The second largest loss of life in a battle was 72 men from the 12th NH at

Chancellorsville (Union losses - 1606 killed, 9762 wounded, 5919 killed). The 12th NH is tied with the 8th NJ for third place in the highest percentage losses (killed/mortally wounded) - 12%. One researcher reports the 12th NH having the highest causality number of any regiment North or South at this battle. This presumably includes the wounded. The 12th's story at Chancellorsville is an interesting one. The regiment found itself forgotten and abandoned a half mile behind Confederate lines, nearly surrounded and fighting for their lives. Due to serious wounds, deaths, and perhaps embarrassments, there is no official report of the regiment's heroic actions, although the event was well documented by others, including General Sickles, after the war.

The third largest loss of life was also with the 12th NH, this time at

Cold Harbor - 63 men (Union losses 1844 killed, 9077 wounded and 5365 missing or captured). The 12th lost 21% of its men killed or mortally wounded when the regiment led a charge against the Confederate works. The 21% figure positions them as the number 2 regiment with regards to percentage Union deaths at the battle.

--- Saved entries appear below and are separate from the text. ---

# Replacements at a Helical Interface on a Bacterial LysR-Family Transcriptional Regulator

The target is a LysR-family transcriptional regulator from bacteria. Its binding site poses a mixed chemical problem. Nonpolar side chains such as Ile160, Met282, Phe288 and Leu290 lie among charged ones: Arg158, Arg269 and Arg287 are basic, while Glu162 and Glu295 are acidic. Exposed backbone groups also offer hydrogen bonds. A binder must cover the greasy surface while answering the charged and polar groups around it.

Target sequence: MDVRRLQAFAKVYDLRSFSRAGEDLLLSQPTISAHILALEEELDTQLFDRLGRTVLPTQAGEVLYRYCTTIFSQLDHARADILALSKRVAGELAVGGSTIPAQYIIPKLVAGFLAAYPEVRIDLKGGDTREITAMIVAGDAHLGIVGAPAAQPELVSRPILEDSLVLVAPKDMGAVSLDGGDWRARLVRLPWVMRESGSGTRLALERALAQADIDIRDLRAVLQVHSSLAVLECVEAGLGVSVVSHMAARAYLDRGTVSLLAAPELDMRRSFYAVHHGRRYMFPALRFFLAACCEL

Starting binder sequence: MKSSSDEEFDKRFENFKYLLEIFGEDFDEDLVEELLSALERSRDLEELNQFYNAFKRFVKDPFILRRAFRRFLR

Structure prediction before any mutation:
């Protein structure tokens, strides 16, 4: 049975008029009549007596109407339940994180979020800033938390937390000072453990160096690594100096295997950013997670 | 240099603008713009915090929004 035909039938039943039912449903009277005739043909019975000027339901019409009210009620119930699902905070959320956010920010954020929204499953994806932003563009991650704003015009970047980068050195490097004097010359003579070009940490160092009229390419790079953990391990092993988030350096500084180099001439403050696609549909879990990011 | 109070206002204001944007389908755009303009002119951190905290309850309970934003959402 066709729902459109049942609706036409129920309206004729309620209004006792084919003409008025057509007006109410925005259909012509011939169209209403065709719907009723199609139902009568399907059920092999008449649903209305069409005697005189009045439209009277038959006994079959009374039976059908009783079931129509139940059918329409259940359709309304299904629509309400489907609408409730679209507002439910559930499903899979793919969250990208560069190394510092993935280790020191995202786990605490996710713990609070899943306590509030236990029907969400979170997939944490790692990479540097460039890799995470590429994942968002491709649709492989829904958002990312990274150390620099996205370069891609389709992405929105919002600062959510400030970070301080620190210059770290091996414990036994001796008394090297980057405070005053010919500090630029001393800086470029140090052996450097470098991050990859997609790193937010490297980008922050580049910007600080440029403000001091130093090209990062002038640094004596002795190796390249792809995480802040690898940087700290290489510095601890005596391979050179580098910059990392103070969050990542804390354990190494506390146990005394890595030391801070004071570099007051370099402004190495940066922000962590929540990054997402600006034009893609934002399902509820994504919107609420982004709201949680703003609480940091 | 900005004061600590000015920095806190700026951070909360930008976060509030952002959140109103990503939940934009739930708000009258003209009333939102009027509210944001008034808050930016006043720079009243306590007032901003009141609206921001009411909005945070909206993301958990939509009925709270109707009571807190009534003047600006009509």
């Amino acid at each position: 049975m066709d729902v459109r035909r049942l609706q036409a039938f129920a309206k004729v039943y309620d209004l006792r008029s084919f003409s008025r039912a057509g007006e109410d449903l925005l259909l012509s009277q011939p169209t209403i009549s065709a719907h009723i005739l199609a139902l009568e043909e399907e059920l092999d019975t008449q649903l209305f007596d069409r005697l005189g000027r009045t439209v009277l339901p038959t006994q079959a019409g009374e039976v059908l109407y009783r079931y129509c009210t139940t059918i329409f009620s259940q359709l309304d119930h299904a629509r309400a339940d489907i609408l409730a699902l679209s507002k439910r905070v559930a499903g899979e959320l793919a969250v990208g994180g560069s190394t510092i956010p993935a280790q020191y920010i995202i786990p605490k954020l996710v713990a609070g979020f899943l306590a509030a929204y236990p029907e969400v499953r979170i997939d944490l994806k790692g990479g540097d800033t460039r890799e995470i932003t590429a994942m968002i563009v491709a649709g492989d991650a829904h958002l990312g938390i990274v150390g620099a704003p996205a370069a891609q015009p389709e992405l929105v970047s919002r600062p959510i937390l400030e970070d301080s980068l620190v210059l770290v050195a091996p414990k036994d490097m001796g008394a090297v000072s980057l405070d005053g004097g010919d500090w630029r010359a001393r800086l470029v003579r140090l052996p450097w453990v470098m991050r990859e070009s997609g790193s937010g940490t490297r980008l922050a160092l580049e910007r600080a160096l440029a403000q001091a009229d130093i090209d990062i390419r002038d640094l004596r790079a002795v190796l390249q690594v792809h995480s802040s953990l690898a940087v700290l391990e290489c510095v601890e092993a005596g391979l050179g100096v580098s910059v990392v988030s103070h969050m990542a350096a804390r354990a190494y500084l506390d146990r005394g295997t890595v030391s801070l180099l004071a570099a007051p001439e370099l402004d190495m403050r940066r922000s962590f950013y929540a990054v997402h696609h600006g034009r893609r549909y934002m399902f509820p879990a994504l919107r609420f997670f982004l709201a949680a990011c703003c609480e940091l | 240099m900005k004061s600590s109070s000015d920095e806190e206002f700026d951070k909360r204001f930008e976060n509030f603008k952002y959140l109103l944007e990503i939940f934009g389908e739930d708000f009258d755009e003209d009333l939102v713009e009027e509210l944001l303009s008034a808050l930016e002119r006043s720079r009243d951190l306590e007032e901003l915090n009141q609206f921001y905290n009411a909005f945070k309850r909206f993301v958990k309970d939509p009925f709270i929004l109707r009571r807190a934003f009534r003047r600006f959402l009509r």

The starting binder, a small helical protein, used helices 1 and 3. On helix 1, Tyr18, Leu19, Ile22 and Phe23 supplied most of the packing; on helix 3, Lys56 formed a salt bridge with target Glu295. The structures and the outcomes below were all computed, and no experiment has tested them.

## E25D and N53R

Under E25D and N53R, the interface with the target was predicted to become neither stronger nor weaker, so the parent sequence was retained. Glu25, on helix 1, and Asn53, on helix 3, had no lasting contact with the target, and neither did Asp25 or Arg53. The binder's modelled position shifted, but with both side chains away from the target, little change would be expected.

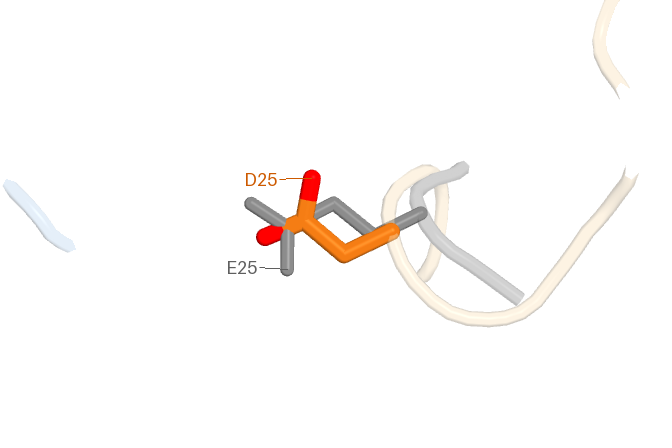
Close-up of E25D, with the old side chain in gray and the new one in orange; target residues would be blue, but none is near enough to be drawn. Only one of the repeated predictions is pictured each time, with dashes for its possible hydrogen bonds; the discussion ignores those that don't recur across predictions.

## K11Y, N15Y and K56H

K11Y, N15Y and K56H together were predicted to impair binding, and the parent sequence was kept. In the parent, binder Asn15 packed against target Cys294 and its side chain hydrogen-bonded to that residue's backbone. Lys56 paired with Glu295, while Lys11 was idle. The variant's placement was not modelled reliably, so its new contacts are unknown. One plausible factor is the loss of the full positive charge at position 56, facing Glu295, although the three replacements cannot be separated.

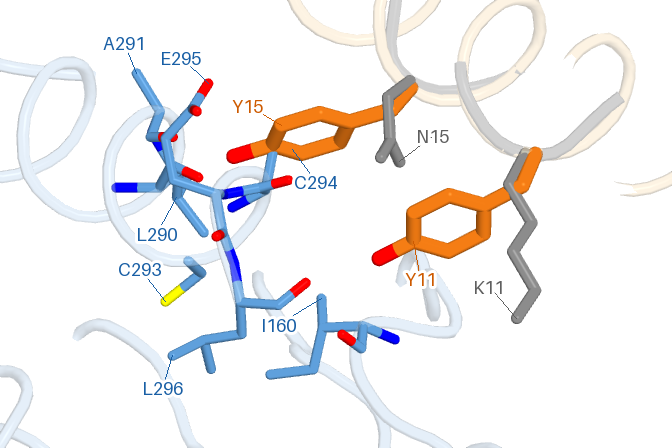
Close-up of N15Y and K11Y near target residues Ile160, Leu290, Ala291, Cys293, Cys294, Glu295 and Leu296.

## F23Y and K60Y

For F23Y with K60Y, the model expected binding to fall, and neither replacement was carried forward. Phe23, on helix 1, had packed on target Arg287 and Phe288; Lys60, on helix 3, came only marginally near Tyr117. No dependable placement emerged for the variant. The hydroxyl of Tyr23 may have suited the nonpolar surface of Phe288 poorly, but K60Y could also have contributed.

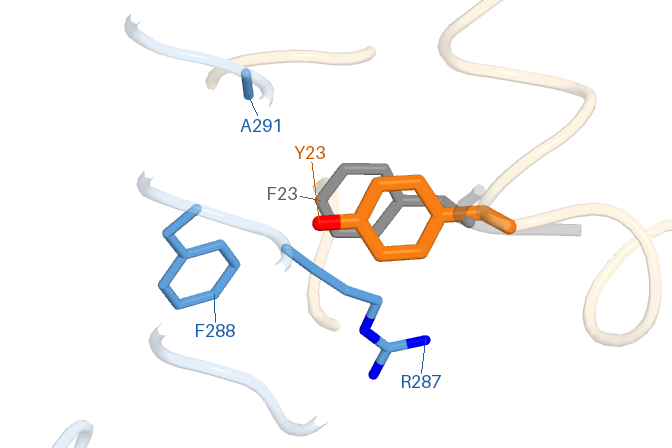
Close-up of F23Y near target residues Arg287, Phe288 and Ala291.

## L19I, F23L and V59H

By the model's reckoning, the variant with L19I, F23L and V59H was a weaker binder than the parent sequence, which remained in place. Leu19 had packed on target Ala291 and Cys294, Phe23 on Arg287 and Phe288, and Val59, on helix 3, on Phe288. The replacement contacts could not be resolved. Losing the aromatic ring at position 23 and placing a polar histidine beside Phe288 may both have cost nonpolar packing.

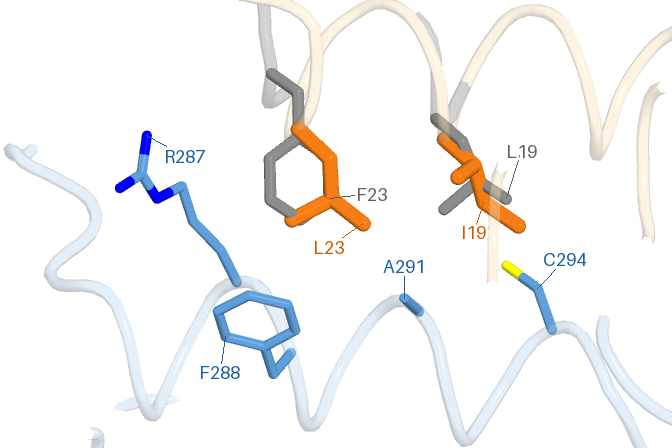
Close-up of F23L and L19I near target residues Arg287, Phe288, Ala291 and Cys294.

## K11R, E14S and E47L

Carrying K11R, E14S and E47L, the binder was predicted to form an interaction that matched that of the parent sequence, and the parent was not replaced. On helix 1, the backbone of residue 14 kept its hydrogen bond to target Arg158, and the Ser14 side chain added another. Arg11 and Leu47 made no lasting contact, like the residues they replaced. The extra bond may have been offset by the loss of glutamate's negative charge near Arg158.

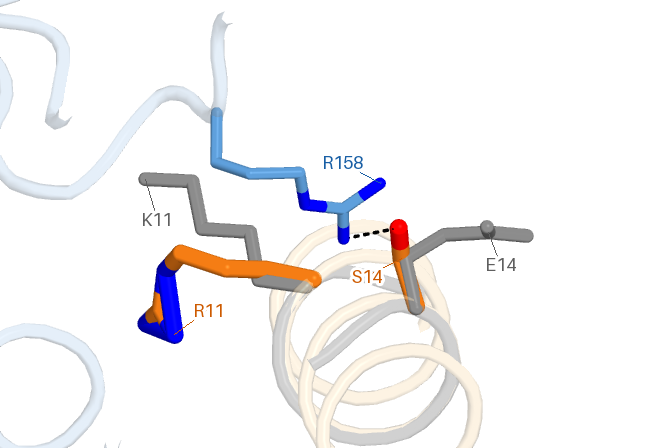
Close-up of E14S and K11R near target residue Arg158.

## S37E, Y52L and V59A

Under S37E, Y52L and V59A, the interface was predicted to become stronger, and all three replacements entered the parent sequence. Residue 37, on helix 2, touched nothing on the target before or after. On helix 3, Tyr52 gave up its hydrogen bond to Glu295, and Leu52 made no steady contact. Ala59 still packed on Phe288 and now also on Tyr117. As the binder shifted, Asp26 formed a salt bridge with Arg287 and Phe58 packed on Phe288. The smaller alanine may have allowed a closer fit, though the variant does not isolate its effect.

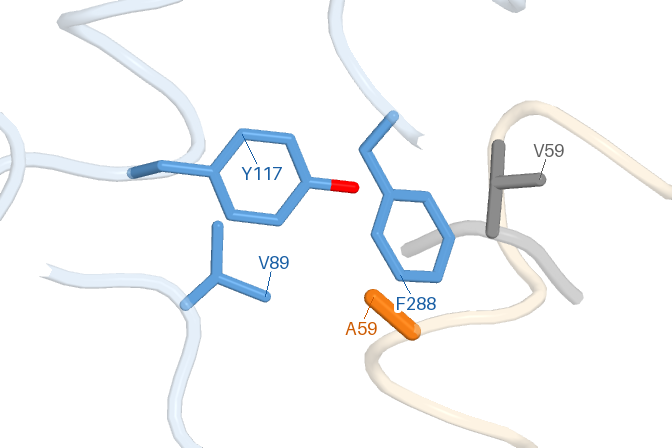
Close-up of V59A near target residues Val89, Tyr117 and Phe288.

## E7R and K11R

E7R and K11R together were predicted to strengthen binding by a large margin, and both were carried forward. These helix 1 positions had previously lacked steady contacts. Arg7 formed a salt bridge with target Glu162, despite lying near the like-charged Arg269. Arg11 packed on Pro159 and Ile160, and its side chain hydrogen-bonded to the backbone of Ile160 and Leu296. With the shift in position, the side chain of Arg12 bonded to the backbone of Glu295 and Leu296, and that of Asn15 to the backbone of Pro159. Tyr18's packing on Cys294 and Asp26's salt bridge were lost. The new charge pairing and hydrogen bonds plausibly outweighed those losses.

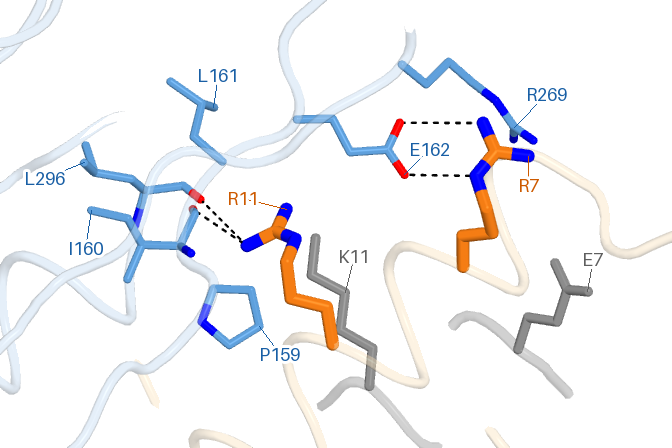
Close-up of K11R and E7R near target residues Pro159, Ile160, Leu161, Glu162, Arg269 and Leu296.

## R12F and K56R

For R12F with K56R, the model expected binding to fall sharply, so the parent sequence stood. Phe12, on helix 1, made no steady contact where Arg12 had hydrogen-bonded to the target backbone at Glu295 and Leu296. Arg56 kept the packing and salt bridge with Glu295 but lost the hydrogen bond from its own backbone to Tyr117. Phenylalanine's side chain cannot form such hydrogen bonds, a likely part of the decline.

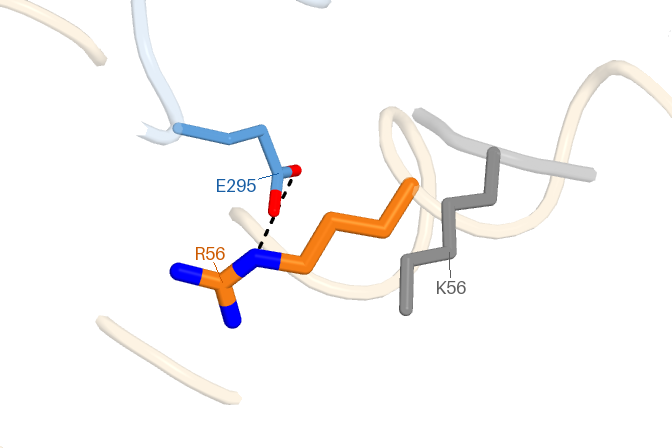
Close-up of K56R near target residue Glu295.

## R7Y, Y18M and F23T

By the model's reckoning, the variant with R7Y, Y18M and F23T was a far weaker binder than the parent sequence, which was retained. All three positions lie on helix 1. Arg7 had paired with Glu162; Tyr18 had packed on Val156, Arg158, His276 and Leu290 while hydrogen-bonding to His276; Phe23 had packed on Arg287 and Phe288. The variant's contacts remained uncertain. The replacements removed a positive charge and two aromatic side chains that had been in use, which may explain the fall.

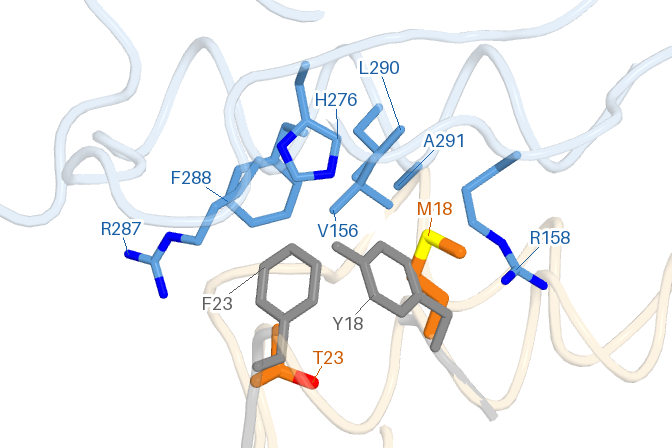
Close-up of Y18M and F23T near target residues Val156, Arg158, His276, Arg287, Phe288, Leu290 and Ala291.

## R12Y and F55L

The fourth largest loss of life was 57 men from the 5th NH at

Gettysburg (Union losses 3155 killed, 14,529 wounded, 5365 missing). This battle gave the 5th NH a 19% killed or mortally wounded percentage, making it the regiment with the 7th highest percentage loss at Gettysburg . At Cold Harbor (mentioned above) the 5th lost 11% killed or mortally wounded, giving it the number 4 position, two notches below the 12th NH.


Fredericksburg : Union losses 1284 killed, 9600 wounded, 1769 captured. The 5th NH lost 57 men (16%) and is tied for 6th place with the 8th PA.

Spotsylvania : Union losses 4177 killed, 19687 wounded, 2577 missing. The 9th NH lost 55 men (13%) and is tied with the 17th MI for third place ranking.